Em termos mais simples:
Imagine que você deixou um objeto com um amigo para que ele o guardasse ou levasse a algum lugar. Se esse amigo, em vez de cumprir a sua parte e entregar o objeto a quem de direito, usa de um artifício enganoso (fraude) para se apropriar definitivamente desse objeto, ele comete o crime previsto neste artigo.
Pontos chave:
- Objeto do crime: Coisa alheia móvel (qualquer bem que não pertence ao agente e que pode ser movido).
- Condição: A coisa deve ter sido confiada ao agente ou estar em sua posse com a obrigação de entregá-la a outra pessoa.
- Modo de execução: Mediante fraude (engano, ardil, meio falso para induzir alguém a erro).
- Resultado: Apropriação indevida da coisa.
- Diferença importante: O crime ocorre quando a apropriação é feita sem que a coisa tenha sido efetivamente recebida pelo agente de outra pessoa que a detinha com a mesma obrigação de entrega.

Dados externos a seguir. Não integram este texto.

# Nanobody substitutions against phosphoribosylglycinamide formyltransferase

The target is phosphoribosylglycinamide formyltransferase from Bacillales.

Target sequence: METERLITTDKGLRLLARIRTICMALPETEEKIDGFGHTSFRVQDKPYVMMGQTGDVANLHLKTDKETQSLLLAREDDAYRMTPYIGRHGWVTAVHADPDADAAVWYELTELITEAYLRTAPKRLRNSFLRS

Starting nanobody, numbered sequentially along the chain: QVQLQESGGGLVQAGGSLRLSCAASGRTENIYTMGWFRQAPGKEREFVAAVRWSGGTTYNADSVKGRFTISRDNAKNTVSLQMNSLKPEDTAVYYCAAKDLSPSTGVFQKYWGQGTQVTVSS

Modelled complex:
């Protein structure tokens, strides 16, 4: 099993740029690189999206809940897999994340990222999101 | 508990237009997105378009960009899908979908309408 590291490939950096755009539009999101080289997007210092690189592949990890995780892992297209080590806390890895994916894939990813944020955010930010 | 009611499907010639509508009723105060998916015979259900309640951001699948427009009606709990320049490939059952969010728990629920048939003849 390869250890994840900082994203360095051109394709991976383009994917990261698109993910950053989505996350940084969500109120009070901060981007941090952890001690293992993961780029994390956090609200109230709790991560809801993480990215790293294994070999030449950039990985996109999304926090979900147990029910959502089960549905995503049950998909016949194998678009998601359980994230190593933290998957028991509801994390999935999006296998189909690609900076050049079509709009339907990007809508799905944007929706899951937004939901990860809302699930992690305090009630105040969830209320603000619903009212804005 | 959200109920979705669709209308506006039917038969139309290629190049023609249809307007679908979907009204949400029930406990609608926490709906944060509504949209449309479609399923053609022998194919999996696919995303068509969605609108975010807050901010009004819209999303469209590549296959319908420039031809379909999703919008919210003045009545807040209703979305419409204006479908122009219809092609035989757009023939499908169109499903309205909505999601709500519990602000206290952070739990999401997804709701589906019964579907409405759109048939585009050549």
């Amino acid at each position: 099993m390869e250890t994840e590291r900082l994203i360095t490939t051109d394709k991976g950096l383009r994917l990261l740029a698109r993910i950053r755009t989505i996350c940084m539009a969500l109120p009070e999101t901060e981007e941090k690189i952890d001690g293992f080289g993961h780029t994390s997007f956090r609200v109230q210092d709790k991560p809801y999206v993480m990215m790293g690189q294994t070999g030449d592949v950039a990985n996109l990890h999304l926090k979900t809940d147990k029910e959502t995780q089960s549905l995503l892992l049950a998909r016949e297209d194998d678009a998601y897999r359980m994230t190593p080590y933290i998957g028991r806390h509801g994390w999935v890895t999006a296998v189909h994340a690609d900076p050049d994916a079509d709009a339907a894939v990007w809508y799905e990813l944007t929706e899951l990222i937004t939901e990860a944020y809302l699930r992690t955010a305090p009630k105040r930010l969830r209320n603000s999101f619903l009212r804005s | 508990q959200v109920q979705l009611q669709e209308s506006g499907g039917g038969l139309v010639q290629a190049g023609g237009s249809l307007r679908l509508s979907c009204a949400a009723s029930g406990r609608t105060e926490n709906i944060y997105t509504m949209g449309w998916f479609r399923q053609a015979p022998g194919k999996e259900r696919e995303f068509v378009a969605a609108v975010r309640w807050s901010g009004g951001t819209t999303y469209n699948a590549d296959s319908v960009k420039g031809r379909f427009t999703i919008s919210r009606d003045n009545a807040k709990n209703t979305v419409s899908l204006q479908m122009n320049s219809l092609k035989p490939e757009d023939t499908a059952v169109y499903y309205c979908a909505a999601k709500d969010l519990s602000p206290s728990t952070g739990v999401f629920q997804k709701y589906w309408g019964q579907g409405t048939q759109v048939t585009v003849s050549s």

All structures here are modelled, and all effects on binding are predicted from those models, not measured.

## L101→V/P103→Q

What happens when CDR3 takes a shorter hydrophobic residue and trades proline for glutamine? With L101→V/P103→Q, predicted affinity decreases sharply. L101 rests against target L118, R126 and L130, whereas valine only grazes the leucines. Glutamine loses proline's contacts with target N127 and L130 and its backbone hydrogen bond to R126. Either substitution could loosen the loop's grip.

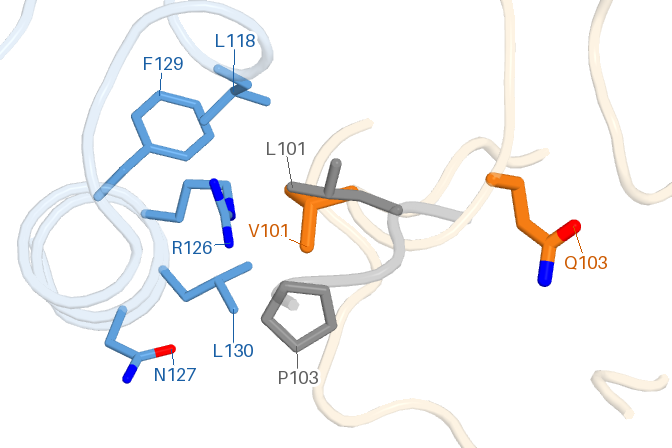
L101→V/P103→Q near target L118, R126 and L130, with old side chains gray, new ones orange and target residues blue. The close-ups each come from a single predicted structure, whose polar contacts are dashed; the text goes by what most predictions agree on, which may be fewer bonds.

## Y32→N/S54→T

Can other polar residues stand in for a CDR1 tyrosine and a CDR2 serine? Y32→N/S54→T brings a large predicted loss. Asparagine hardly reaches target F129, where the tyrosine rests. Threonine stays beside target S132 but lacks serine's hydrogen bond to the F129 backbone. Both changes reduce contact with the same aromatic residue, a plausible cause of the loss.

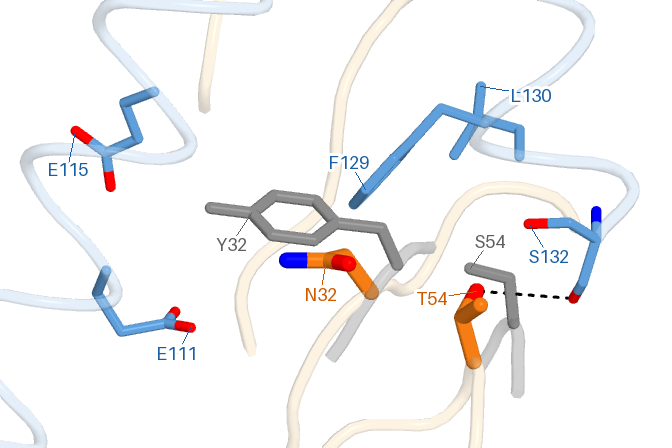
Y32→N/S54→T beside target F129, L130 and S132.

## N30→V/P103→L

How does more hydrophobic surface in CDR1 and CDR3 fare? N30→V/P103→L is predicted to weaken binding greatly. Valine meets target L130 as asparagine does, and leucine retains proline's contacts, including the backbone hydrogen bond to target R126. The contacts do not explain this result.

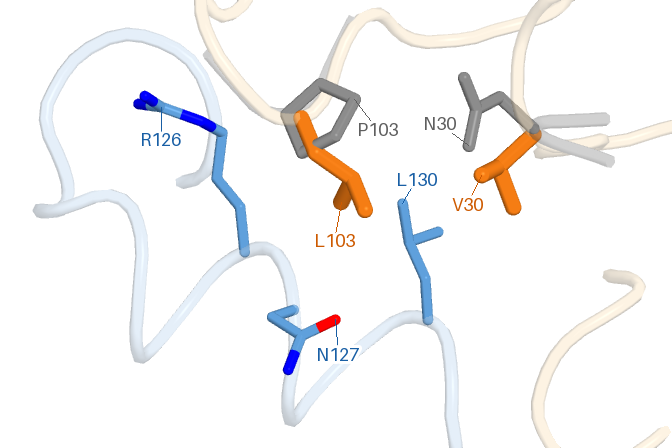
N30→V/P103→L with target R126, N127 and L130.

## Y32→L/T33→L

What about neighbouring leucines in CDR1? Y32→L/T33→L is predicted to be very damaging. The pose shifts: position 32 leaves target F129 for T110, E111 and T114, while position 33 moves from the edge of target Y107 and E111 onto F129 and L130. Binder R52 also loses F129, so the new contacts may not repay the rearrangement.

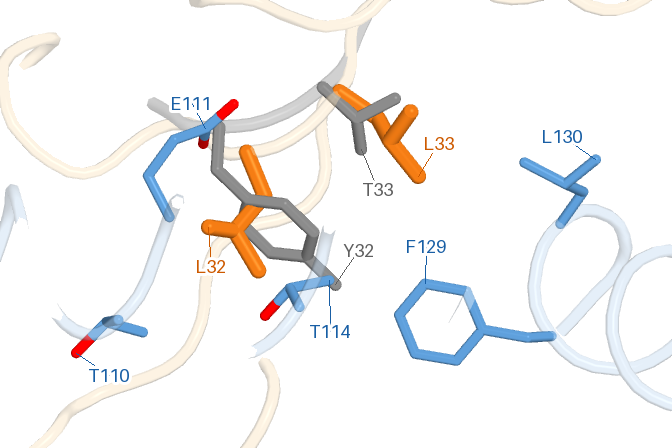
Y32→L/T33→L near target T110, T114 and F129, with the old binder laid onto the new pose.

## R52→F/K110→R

Se o agente já recebeu a coisa de quem a detinha com a obrigação de entrega, o crime seria outro (como apropriação indébita).
Exemplo prático:
Um motorista de entrega recebe um pacote para levar a um cliente. No caminho, em vez de entregar o pacote, o motorista inventa uma história para o remetente, dizendo que o pacote foi roubado, mas, na verdade, ele o vendeu para si mesmo. Nesse caso, ele usou de fraude para se apropriar da coisa que lhe foi confiada para entrega.
Natureza do crime:
Este crime protege o patrimônio e a confiança depositada em relações de guarda ou transporte de bens. A fraude é o elemento central que distingue este crime de outras formas de apropriação.
Pena:
A pena prevista é de reclusão, de um a cinco anos, e multa. A gravidade da pena reflete a reprovabilidade da conduta que utiliza do engano para lesar o patrimônio alheio.
É fundamental entender a nuance deste artigo para diferenciar a fraude na entrega da coisa de outros crimes relacionados à apropriação de bens, como a apropriação indébita.